Yes, I am a lily-livered scaredy-pants of the first order as well as a lollygagging and procrastinating and self-sabotaging ignoramus, able to match pretty much any other arguably normal person around in those foolish and unhealthy arts. But at the same time I am so gifted as to understand that my true limitations are all self-imposed and even self-created, and that not only do people with far greater difficulties and far fewer resources live far more impressive and productive lives than I, I can grow up and into a better version of myself by taking notes on how they do it. Being a somewhat lazy and under-motivated student, I have to actively counter the urge to hide behind the couch until all inspirations and moments of willing effort pass, but on certain miraculous occasions I find that, well, I actually get up and do something.

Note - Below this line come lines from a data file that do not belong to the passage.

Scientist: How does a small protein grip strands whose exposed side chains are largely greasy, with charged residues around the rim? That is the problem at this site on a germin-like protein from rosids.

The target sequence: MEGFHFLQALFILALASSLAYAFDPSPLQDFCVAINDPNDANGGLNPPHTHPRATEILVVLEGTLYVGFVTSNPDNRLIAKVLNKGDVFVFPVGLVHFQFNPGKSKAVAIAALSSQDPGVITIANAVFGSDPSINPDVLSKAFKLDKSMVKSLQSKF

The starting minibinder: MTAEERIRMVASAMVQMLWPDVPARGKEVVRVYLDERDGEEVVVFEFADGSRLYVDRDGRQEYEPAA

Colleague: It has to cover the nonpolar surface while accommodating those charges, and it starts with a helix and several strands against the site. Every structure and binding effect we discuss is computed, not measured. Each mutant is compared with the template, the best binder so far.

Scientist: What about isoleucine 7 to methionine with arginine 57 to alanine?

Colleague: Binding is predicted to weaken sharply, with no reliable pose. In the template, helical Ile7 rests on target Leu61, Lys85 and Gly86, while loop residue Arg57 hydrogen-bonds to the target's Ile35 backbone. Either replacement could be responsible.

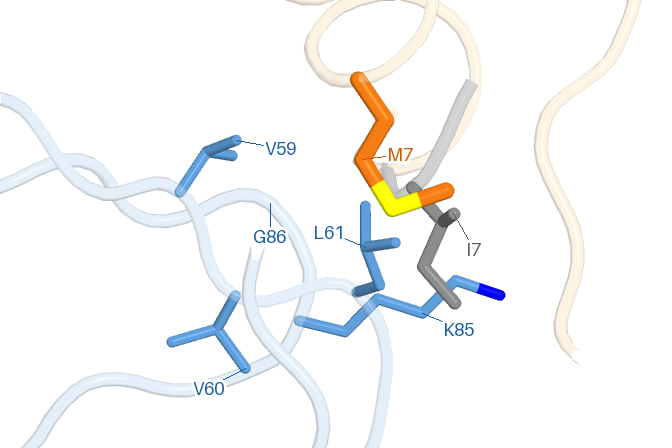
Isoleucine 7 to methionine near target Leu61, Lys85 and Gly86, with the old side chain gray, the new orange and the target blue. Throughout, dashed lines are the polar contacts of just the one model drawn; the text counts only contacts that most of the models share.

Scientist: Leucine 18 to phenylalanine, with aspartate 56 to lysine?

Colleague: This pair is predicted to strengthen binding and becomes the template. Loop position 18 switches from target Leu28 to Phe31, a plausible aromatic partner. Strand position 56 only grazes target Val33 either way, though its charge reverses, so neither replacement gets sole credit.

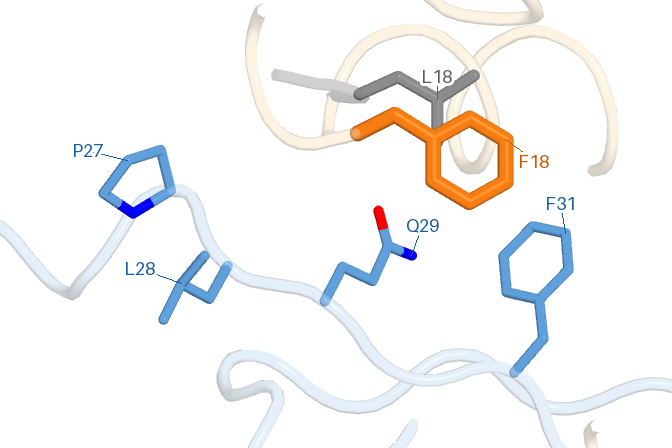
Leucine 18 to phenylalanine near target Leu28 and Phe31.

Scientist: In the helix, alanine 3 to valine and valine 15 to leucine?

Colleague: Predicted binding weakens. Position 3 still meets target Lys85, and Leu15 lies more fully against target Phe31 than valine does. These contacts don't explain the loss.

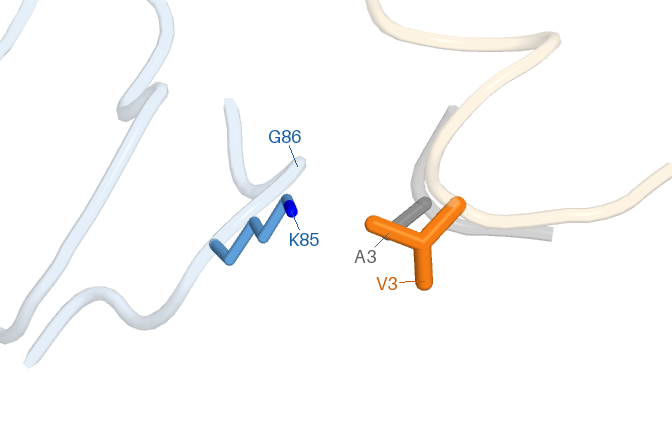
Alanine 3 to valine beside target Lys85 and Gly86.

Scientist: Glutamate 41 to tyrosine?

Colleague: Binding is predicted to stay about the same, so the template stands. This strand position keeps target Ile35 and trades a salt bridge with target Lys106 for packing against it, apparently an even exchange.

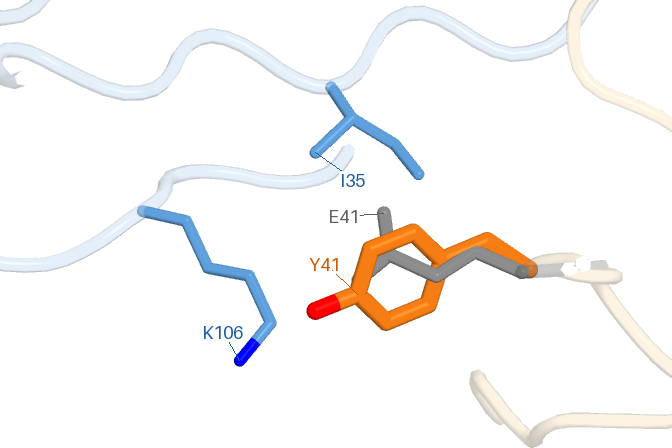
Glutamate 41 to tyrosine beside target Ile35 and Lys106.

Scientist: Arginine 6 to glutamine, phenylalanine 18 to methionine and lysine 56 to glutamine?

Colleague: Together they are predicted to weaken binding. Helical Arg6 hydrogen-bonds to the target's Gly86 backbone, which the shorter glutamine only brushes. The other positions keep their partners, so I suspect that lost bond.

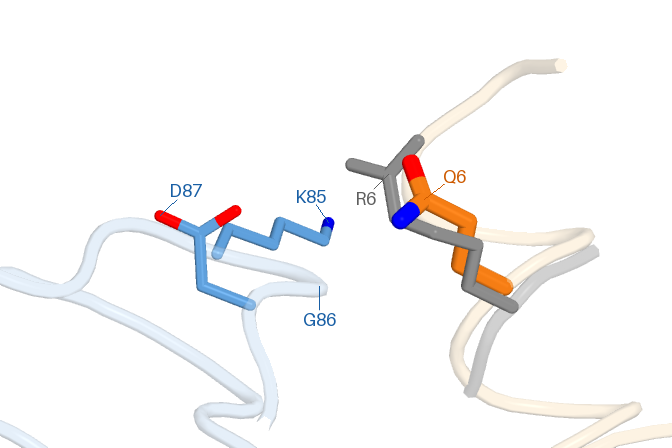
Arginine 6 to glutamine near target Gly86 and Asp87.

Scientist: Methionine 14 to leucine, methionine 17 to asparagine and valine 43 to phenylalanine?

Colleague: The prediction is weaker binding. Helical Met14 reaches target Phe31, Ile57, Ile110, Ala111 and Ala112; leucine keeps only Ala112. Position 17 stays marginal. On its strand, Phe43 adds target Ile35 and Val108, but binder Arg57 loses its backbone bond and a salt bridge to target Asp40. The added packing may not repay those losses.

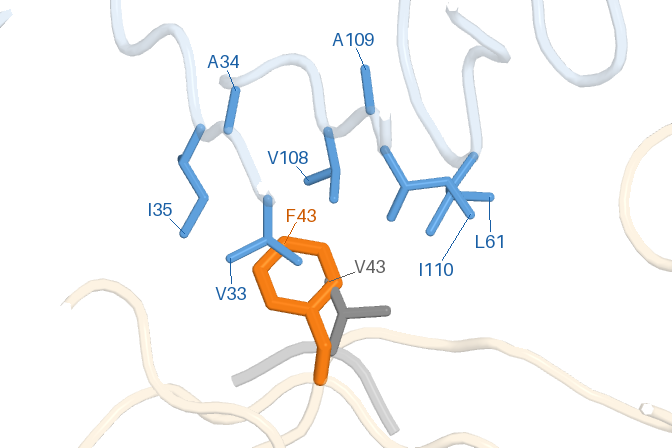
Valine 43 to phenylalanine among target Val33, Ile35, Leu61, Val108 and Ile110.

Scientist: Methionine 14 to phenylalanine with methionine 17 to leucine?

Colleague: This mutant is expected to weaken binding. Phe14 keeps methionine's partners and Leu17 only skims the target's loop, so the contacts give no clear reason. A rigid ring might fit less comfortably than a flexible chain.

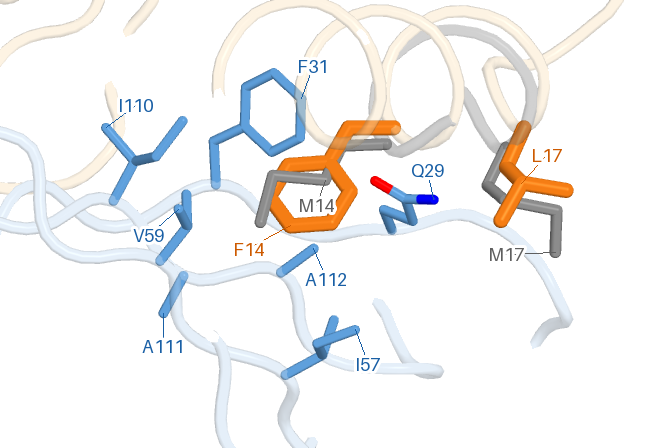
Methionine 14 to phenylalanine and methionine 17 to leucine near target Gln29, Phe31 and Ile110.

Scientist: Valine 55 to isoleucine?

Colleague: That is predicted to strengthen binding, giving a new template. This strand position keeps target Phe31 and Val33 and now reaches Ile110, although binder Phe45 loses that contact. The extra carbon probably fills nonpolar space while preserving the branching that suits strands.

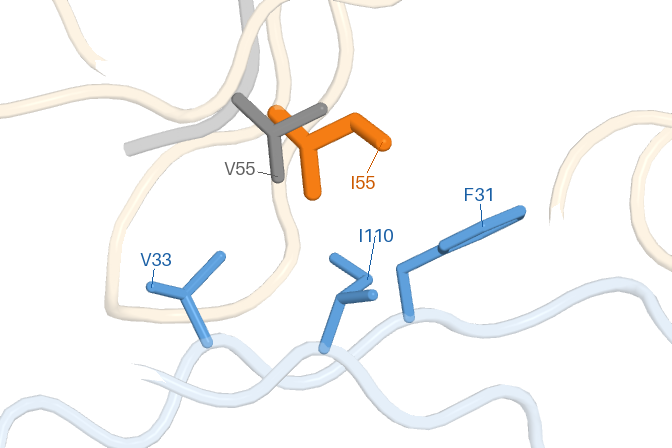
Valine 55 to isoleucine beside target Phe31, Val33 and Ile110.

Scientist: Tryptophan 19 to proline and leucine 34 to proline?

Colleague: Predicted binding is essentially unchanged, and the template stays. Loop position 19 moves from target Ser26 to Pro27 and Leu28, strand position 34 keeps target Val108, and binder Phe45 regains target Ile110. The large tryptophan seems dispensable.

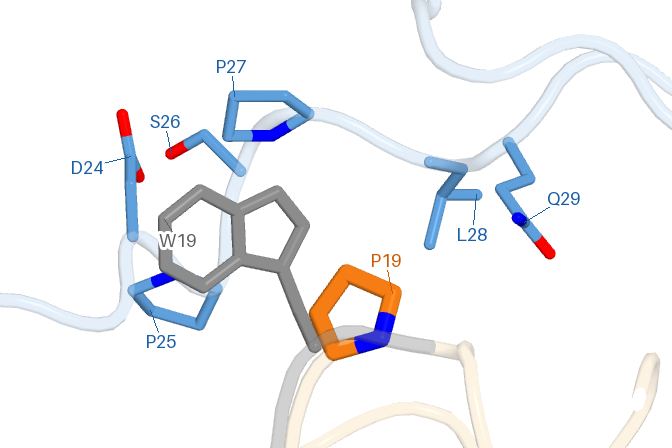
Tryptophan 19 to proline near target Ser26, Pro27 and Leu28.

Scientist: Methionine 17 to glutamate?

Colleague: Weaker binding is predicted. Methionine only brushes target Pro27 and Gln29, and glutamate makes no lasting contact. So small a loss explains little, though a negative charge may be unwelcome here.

When I do manage to pull myself up by my nearly invisible bootstraps, I find that despite having familial tremor (mainly in my hands) since who-knows-when, I can draw a straight line or a pretty fine freehand circle when I’m focused enough to make art. When I’m not, I have learned to hold my drinking glass with both hands if need be, or to keep kettle and bowl nearly overlapping when ladling soup. When all else fails, spill cloths and laundry detergent are mighty handy things. I may chill easily, thanks to my slightly off-kilter thyroid, but I’ve got layered-clothing styles down to a -40 Edmontonian nine-layer art form that I can still pack in my carry-on baggage. Wanna learn how to do nearly any basic survival task without an inner compass? I have virtually every dyslexic and perceptually dysfunctional talent I’ve ever heard tell of, from the ever popular reading-related visual chaos to spatial, directional, numerical and probably even temporal displacement. So without even knowing or trying to do it, I learned most of the affected skills upside down, backwards and sideways, doing everything with my own inevitably inimitable flair. Once I started treatment for them, my clinical depression and anxiety stopped holding me back and instead informed more of my interaction with other people as well as with my art. My lack of physical stamina and athleticism may have prevented my becoming a famous basketball player or dancer or a three-meter platform diving star, but I figured out early that leverage and a little logical logistical ingenuity could make up for a largish quantity of strength and skill in things physically challenging. Blazing alternative trails isn’t glamorous work but it’s done useful things in my life, and gives me an appreciative slant on those whose achievements outshine mine.
And when it comes right down to it, my ‘substitute’ versions of reality have served me quite nicely. I don’t sing in the way of the magnificent-voiced soloists and choral artists whose offerings have so richly embellished my existence, but there’s nothing stopping me from using the alternate voice I have in words and images to sing in my own way, and mainly for sheer happiness.